Problem description: Only the stretch of the listing below that runs from the line with "Numbering is sequential" through the line with "1. VL I100P" is to be printed, exactly and with both ends.

Material shown:
<<<<

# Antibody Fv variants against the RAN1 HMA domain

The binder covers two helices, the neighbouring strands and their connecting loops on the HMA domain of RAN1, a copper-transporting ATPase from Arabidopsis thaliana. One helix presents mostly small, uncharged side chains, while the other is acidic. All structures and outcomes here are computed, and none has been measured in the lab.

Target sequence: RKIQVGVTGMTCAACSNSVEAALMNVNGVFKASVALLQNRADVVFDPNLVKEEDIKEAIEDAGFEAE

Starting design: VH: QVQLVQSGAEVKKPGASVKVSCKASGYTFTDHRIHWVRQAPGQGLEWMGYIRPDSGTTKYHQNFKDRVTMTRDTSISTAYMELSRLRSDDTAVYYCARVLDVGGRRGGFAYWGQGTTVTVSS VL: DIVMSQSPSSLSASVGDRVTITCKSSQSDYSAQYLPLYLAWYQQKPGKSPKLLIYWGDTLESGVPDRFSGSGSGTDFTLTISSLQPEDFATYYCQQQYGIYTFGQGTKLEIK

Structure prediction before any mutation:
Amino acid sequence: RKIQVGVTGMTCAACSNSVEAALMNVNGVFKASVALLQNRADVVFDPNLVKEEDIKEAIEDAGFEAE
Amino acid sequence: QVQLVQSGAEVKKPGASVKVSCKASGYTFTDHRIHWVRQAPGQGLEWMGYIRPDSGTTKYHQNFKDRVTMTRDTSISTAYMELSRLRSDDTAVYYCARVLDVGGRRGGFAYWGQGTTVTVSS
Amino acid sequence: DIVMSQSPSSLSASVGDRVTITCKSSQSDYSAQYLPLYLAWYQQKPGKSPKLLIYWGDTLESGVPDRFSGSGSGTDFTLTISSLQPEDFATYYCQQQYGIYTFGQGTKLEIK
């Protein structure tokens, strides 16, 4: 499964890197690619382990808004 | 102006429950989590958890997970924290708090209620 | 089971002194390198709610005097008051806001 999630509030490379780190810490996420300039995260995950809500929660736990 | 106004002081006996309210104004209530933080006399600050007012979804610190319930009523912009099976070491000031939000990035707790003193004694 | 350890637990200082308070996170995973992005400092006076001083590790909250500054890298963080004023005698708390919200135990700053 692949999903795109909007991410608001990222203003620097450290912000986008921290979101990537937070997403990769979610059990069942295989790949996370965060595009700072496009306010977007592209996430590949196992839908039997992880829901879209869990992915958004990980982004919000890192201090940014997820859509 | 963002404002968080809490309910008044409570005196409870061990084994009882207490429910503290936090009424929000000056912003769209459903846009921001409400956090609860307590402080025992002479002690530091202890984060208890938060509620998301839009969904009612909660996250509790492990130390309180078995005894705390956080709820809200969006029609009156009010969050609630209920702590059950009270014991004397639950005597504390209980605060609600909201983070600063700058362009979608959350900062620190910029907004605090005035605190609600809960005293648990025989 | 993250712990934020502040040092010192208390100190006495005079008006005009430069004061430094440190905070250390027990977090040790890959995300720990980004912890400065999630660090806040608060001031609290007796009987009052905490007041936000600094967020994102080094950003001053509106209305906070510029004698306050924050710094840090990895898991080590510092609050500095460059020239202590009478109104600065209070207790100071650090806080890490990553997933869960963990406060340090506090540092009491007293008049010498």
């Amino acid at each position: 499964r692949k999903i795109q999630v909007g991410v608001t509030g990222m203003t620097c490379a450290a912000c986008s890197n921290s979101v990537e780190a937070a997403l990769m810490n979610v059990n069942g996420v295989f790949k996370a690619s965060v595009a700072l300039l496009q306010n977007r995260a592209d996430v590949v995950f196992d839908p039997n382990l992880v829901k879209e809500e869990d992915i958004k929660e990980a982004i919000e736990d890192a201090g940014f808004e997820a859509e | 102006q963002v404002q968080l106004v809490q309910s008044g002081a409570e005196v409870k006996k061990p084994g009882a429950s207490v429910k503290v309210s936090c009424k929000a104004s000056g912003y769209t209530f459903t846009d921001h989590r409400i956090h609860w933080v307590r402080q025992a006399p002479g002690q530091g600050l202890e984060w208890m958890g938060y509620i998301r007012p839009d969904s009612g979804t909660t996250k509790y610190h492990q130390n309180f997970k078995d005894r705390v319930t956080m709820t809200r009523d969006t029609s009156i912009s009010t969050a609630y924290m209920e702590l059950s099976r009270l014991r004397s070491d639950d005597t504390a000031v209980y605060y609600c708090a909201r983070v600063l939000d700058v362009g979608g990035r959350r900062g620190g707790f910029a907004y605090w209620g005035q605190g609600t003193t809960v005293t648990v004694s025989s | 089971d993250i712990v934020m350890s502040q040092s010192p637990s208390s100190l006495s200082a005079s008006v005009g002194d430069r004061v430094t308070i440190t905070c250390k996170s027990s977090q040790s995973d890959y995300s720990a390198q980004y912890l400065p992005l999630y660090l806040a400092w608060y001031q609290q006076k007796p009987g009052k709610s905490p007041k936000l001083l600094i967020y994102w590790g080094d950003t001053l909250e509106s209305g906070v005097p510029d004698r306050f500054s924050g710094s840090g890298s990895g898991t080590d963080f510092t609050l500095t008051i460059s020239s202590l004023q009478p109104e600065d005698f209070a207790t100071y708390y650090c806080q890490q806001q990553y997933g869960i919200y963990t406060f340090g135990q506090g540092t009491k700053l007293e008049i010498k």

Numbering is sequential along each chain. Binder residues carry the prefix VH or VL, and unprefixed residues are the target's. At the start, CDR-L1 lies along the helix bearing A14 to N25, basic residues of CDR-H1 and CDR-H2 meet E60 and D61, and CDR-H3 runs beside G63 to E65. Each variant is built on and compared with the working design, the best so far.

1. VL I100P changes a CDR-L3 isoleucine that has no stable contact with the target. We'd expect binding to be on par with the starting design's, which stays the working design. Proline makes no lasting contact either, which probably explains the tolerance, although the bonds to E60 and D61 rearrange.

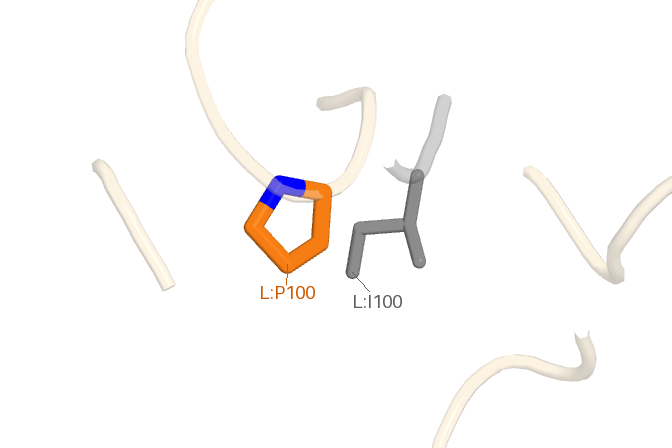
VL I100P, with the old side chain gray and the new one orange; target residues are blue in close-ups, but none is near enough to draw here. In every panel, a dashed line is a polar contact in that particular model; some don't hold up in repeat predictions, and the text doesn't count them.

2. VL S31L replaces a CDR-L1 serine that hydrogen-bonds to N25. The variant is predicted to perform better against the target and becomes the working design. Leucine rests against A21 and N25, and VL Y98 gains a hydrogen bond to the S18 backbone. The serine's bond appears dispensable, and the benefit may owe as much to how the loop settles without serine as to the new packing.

>>>>

Result:
Numbering is sequential along each chain. Binder residues carry the prefix VH or VL, and unprefixed residues are the target's. At the start, CDR-L1 lies along the helix bearing A14 to N25, basic residues of CDR-H1 and CDR-H2 meet E60 and D61, and CDR-H3 runs beside G63 to E65. Each variant is built on and compared with the working design, the best so far.

1. VL I100P changes a CDR-L3 isoleucine that has no stable contact with the target. We'd expect binding to be on par with the starting design's, which stays the working design. Proline makes no lasting contact either, which probably explains the tolerance, although the bonds to E60 and D61 rearrange.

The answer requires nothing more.